WHAT YOU HAVE TO DO -> If a line in the entries contains the string "onto", include that line in your answer.
BEGIN ENTRIES SUPPLIED
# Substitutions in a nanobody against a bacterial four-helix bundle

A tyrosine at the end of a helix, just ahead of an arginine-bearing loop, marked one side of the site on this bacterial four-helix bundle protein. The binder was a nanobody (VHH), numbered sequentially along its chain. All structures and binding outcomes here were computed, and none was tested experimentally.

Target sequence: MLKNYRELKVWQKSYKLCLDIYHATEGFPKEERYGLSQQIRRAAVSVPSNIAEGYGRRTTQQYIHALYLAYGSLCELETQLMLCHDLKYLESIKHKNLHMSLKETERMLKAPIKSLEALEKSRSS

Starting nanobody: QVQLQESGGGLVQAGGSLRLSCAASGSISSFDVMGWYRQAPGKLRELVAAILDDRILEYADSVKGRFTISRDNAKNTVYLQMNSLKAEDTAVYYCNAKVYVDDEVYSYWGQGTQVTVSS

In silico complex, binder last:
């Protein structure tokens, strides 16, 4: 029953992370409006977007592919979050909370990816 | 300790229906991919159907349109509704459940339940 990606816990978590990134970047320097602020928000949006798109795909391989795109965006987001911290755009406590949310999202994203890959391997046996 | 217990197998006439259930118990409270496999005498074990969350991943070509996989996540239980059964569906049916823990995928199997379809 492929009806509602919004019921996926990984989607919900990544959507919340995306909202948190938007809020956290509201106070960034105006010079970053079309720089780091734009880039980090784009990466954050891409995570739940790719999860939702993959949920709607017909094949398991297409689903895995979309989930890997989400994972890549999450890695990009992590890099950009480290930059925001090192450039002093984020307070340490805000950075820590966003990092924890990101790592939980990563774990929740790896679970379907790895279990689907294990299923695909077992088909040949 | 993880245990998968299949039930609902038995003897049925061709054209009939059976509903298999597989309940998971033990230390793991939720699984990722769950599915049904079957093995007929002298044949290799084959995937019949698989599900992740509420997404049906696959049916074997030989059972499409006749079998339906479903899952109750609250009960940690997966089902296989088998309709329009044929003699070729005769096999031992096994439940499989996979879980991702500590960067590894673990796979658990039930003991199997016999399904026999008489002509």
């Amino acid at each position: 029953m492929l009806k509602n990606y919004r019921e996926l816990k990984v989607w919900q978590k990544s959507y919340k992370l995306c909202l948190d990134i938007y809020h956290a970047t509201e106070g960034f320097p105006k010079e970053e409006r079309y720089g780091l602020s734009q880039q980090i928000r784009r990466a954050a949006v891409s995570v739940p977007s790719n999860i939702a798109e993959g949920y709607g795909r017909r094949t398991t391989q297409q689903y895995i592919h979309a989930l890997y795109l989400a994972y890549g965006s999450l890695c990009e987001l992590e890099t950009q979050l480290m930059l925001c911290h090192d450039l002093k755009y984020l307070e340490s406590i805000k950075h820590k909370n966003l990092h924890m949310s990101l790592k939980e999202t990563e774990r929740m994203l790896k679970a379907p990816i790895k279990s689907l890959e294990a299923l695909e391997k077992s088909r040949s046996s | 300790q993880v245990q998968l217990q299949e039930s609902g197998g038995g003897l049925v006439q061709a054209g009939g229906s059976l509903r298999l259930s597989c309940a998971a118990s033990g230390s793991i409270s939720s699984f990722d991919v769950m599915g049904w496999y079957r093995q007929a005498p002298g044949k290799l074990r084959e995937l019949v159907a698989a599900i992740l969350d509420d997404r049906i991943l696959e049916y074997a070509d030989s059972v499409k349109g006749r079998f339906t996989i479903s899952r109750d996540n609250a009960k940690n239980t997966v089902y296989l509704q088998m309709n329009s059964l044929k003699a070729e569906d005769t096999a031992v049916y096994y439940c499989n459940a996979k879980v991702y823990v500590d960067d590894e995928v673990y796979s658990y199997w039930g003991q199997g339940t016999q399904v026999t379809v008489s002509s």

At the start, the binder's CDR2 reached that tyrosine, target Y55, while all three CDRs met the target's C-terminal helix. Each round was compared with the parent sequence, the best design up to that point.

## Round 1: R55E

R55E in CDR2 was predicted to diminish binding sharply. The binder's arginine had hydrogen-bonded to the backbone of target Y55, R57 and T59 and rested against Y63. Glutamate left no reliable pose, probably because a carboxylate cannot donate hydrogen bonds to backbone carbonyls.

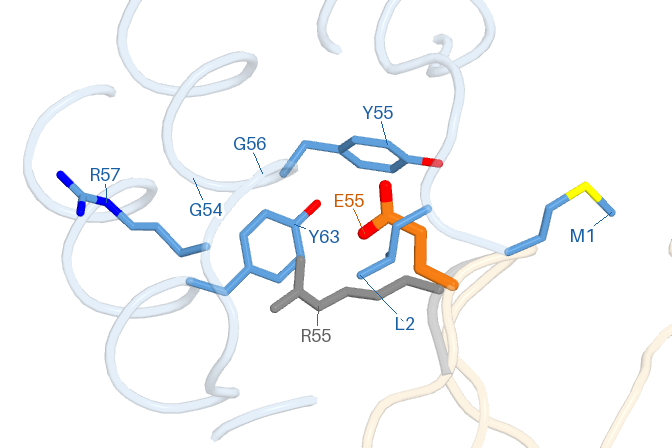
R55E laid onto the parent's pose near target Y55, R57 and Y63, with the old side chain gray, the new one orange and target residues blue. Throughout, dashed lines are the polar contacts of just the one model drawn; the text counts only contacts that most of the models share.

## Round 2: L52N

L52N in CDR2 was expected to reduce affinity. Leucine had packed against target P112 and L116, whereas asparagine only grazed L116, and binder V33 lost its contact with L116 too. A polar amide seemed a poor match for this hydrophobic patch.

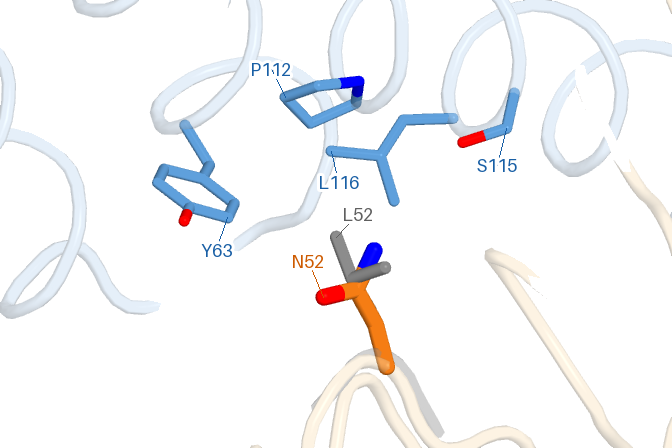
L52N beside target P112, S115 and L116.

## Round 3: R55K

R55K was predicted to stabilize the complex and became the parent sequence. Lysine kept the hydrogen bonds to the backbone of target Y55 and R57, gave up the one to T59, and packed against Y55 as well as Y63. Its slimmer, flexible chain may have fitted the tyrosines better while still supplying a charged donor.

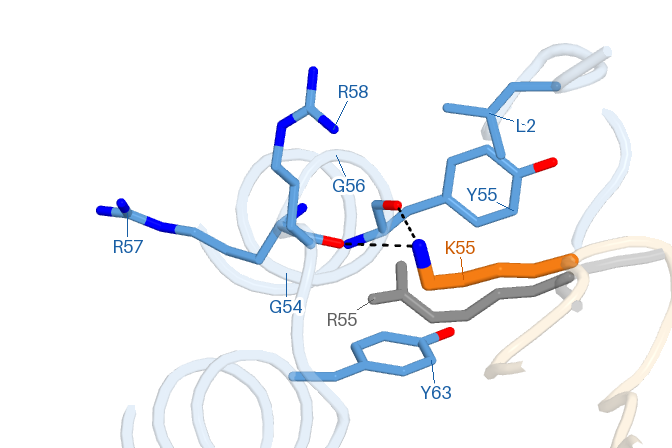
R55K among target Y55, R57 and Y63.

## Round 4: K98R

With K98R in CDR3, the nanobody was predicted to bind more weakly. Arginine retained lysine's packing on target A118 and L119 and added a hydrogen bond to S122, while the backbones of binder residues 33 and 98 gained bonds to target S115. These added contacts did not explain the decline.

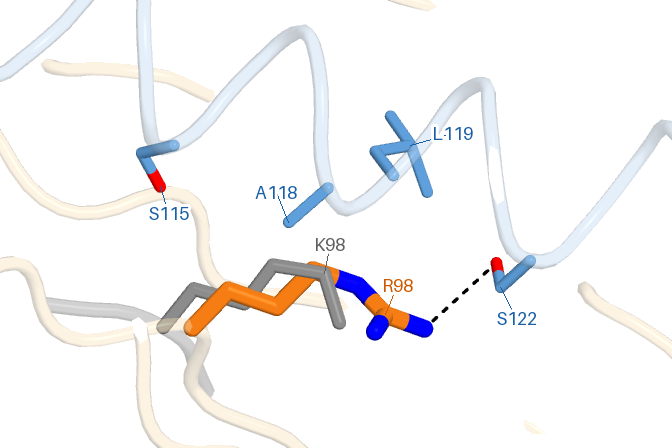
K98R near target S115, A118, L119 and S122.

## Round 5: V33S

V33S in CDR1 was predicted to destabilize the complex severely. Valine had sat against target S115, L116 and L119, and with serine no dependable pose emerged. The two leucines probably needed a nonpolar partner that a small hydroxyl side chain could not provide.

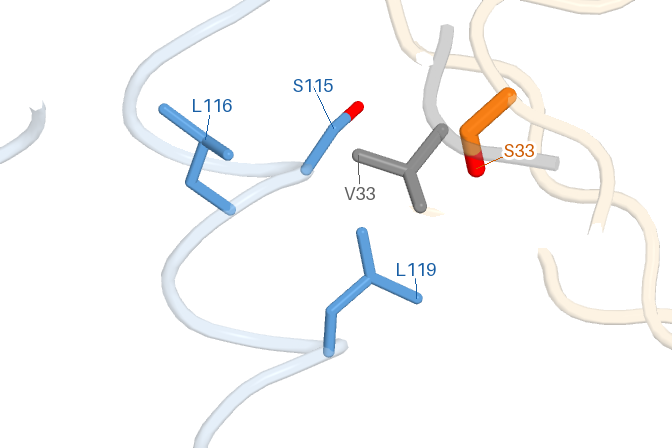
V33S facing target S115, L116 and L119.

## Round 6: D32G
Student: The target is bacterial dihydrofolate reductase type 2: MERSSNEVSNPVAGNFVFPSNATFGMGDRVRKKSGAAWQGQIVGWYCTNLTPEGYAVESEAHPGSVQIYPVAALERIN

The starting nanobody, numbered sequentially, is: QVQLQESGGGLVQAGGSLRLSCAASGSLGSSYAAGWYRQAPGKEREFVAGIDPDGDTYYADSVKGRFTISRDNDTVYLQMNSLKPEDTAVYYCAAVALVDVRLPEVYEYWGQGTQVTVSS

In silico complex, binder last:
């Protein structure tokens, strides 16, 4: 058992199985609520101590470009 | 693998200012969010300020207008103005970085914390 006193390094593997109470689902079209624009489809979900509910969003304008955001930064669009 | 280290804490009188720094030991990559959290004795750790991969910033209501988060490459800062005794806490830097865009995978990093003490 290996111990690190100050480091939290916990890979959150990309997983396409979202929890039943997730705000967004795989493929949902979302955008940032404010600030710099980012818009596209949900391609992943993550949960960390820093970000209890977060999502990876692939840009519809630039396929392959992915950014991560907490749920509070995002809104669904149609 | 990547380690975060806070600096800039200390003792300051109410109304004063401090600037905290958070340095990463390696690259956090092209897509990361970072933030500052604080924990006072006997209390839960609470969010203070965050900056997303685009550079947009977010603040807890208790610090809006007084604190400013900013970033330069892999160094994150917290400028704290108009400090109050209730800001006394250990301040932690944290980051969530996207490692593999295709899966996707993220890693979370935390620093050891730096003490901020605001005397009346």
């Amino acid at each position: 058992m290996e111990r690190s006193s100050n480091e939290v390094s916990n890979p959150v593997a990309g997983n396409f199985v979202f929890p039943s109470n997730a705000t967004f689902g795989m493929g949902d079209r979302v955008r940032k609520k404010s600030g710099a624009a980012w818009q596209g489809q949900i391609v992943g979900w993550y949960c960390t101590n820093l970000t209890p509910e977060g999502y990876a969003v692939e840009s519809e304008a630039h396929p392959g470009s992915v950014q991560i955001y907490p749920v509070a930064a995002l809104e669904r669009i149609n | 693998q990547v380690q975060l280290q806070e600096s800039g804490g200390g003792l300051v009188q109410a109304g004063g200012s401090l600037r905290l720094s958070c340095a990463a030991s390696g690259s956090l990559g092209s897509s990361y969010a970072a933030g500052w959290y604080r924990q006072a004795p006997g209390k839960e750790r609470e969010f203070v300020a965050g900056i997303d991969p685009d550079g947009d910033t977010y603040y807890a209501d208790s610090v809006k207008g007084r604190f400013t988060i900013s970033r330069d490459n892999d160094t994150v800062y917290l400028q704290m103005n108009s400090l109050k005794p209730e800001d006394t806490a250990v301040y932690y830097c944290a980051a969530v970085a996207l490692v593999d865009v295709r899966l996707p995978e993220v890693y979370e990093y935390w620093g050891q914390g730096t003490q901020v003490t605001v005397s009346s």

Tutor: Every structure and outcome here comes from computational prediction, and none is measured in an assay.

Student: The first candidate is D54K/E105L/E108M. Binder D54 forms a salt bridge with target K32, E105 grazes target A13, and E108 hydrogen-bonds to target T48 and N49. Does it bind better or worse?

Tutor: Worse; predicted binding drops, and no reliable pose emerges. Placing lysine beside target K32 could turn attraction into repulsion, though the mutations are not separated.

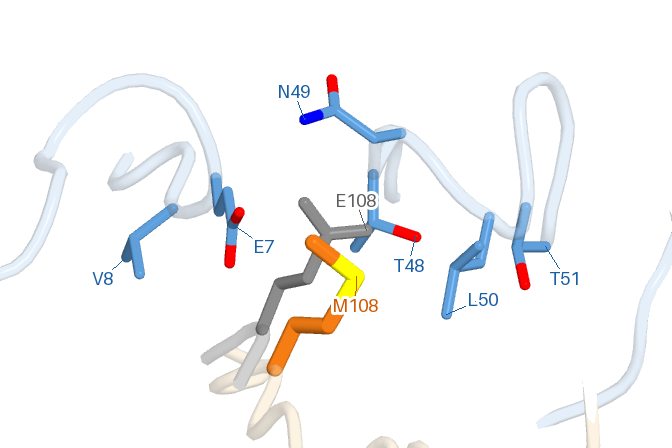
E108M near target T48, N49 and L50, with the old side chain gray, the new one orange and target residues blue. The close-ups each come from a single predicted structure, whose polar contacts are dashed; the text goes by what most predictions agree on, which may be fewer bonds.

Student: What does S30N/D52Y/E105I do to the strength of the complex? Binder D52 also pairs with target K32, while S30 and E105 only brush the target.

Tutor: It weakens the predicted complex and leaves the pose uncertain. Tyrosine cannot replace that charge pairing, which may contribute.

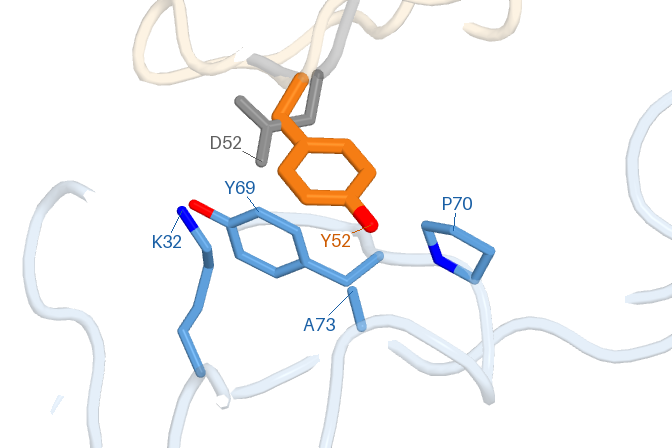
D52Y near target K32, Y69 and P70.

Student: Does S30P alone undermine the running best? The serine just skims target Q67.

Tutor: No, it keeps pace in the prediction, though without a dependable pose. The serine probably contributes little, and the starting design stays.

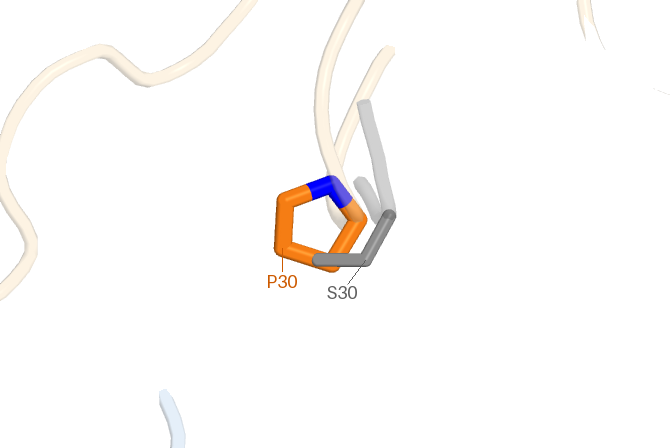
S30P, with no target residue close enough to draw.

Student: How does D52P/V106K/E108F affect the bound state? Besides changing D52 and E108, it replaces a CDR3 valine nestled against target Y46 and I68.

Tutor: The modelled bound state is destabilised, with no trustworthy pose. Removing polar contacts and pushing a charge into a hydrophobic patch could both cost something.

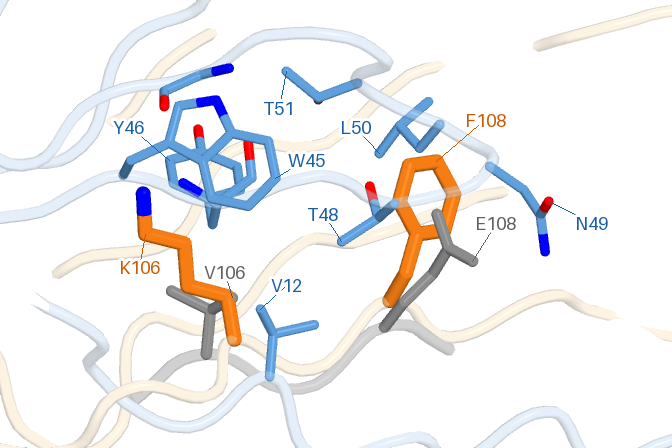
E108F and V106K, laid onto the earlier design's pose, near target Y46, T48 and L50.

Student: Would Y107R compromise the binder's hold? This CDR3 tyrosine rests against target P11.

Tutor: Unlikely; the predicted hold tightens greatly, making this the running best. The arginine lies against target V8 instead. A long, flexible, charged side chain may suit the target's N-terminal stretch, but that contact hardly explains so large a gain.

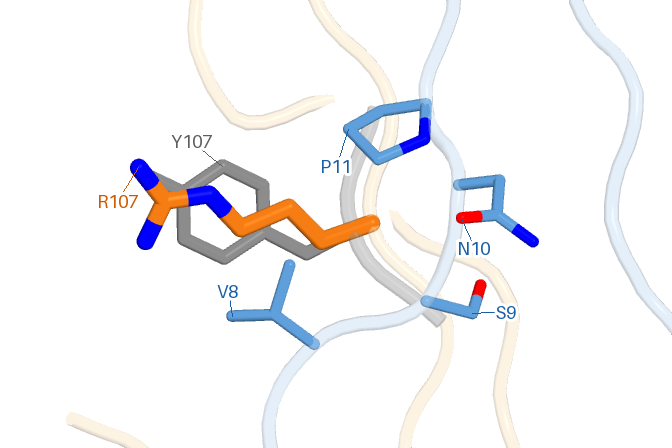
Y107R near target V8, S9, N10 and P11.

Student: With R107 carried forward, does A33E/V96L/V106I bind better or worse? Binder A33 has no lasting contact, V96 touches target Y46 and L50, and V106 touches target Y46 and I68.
END ENTRIES SUPPLIED
EXERCISE ANSWER ->
R55E laid onto the parent's pose near target Y55, R57 and Y63, with the old side chain gray, the new one orange and target residues blue. Throughout, dashed lines are the polar contacts of just the one model drawn; the text counts only contacts that most of the models share.
E108F and V106K, laid onto the earlier design's pose, near target Y46, T48 and L50.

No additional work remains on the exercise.